Larry Efird: Vocabulary is good for the soul

Published 12:10 am Monday, September 21, 2015

 

Whenever I tell someone I teach English, I realize I’m not exactly telling them the whole truth. That’s because I also teach spelling, literature, poetry, grammar, writing, research, and vocabulary. Any English teacher knows what I’m talking about. We’re not complaining when we go to the trouble to delineate our content area—because we love our subject. It’s just that we always struggle to cover all the bases in one semester. Most of us teach more of one thing than the other, but all of us teach all of these topics in one way or another.

Over the years, I’ve struggled with the most effective way to teach vocabulary, because I’ve realized students don’t really remember words they memorize for a quiz or test more than a few weeks after the assessment. Even young minds suffer from an over absorption of facts and knowledge. Yet, I still enjoy giving them a vocabulary word or two each day as a part of their daily focus, and I usually try to tie it into the lesson for the day somehow so that the word is more like an Amtrak train on which they hop aboard, rather than a freight train zipping by in the night never to be seen or heard again.

I also like to use words from our reading in context so they can see that real people do use these words in real life, and that they actually mean something to the human race.   But sometimes, the word I end up teaching is not even the one I had planned, and ironically it actually remains with the students much longer than the one I had prescribed for the lesson. Such was the case last year, when we were reviewing a chapter in the novel A Thousand Splendid Suns, by Khaled Hosseini,  which we had read the previous week. I asked if anyone could quickly provide a short synopsis of the prior chapter for the class, since we had enjoyed a long weekend, and some of the students no doubt had forgotten what had happened in the story—as always.

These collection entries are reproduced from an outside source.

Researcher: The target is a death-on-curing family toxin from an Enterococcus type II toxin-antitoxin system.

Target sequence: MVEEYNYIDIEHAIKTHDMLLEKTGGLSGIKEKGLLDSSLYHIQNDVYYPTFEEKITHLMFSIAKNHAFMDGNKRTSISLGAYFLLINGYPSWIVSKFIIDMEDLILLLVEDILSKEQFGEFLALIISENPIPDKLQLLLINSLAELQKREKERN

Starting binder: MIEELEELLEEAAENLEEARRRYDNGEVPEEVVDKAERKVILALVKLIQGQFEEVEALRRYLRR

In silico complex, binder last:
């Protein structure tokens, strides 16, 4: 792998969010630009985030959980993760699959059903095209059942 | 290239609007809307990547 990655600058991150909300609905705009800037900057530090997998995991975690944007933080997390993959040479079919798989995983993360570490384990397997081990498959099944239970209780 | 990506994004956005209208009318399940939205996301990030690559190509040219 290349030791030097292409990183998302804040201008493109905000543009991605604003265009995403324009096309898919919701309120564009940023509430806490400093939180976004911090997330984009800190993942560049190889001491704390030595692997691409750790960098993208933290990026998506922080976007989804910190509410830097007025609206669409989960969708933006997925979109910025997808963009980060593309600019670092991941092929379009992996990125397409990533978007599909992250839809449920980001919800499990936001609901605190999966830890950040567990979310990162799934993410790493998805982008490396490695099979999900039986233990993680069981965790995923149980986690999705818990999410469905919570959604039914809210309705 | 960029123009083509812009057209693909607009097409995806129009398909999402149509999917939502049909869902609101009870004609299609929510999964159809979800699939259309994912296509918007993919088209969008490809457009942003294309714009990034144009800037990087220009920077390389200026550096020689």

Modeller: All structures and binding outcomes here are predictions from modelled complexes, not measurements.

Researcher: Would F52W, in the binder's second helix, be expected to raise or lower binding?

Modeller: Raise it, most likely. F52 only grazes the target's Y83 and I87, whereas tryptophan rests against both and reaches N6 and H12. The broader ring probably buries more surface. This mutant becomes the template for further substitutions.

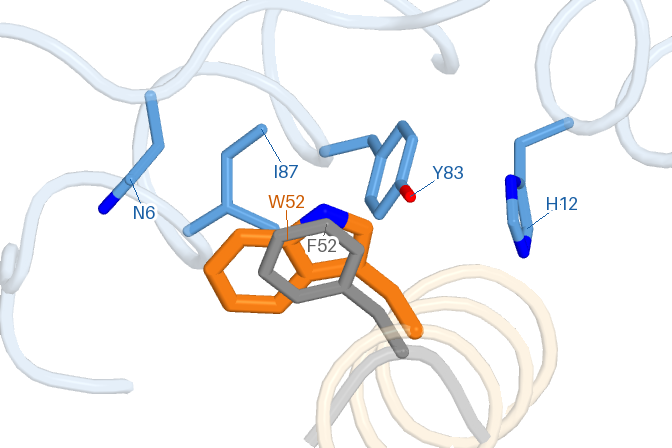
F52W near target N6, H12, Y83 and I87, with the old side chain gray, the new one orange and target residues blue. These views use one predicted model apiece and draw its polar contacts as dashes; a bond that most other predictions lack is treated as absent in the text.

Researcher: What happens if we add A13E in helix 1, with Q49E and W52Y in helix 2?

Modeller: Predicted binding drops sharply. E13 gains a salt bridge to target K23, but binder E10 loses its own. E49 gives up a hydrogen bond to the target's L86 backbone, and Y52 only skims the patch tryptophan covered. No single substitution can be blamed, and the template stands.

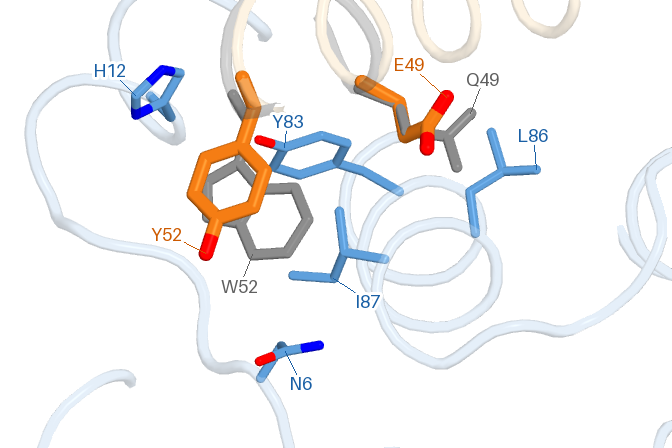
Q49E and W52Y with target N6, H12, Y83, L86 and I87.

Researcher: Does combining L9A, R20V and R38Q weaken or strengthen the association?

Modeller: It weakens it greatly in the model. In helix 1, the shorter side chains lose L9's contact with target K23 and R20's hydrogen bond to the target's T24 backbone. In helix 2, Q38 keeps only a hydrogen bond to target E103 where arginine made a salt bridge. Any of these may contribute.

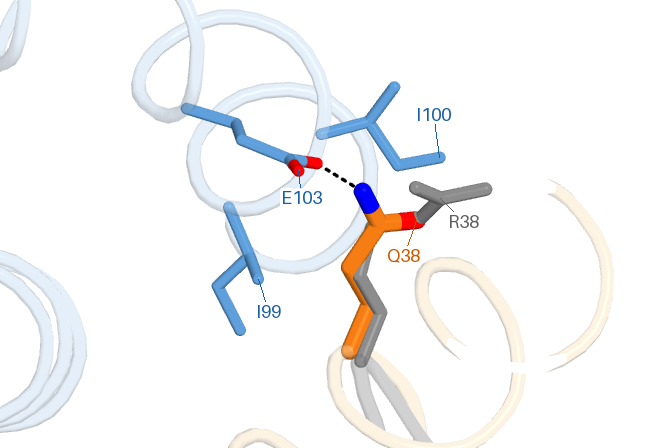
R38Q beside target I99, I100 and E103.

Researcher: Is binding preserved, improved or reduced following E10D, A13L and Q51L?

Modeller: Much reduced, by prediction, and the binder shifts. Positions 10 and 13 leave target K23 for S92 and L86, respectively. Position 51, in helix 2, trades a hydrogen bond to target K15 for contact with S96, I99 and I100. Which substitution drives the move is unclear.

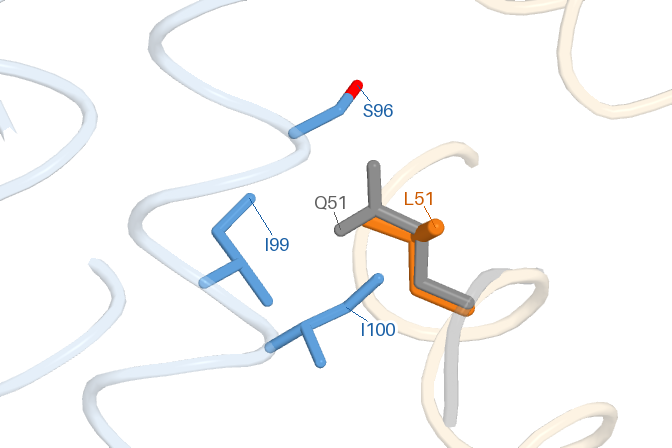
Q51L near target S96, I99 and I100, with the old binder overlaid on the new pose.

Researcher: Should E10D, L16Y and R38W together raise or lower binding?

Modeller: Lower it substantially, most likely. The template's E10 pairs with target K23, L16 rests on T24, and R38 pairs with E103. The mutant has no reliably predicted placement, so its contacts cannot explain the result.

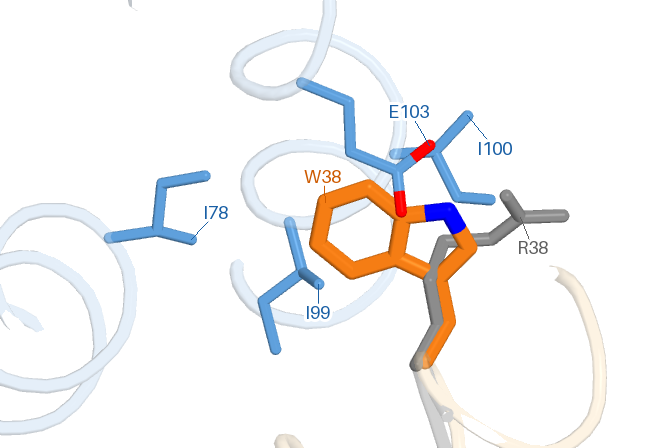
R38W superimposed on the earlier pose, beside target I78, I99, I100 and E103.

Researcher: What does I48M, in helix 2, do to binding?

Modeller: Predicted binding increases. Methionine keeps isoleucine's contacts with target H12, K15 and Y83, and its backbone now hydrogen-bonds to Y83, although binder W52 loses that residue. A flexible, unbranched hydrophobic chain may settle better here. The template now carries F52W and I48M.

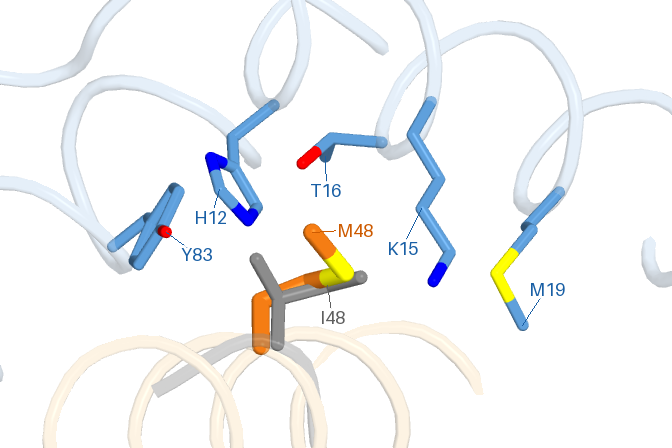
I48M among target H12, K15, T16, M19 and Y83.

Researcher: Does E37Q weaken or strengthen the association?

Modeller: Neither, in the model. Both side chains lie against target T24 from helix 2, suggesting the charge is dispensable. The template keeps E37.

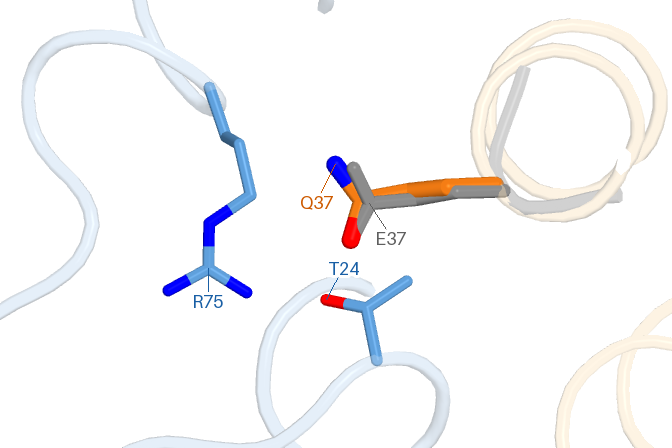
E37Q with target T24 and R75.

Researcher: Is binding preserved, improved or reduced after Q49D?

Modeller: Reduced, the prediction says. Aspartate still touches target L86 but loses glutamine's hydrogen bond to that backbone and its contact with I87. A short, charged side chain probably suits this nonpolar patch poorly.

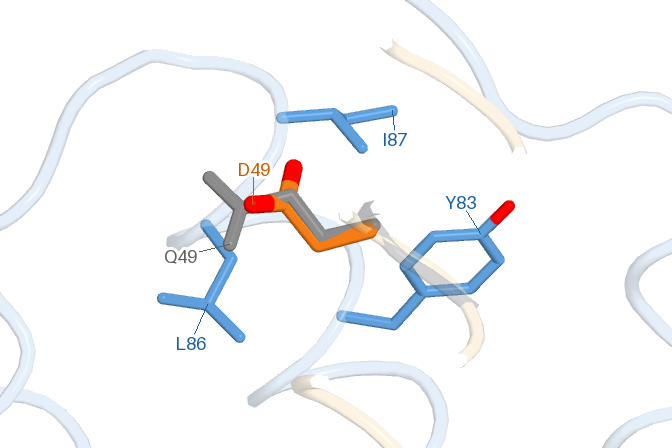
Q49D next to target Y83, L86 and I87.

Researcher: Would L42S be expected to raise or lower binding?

Without hesitation, one young man responded by blurting out to the class that the two main characters finally “had sex.” He was technically correct, and although his description was accurate, I was suddenly caught off guard by his matter of fact answer, so I countered his comment by saying, “Yes, they did consummate their relationship.” Without delay, a young lady in the class quickly asked me, “What does consummate mean?” My intent was to be somewhat vague but also to get the point across, so I said, “When I was young, most people waited until they were married to consummate their relationship.” The same girl then responded by saying, “Well, Mr. Efird, today people are consummating all over the place!”

After twenty of us laughed together for about one minute without stopping, we continued with the lesson, but I marveled once again how kids are amazing, even in the midst of learning vocabulary and reviewing a chapter from a routine reading assignment. You never quite know what’s going on in those teenage minds, but when they give you a glimpse, you’re glad you got to be there.

On another occasion, when going over classroom decorum and etiquette, I asked the students to take their trips to the bathroom judiciously. After one student asked what judicious meant, another one asserted his own understanding of the term by saying, “He wants you to hold it!” I couldn’t have said it better myself.

As William Wordsworth would say, “My heart leaps up…” when I see that the majority of the class can correctly use a new word that we learned during the week in a sentence or on a quiz. But perhaps the most rewarding part of teaching vocabulary words—both intended and non-intended—is watching a student’s face when she understands how to effectively use a new-found term. It’s as if she made a new friend for life. And in a world where people are “consummating all over the place,” maybe someone will realize that knowing when and where to be judicious just might be a good thing.

Larry Efird teaches at A.L. Brown High School in Kannapolis.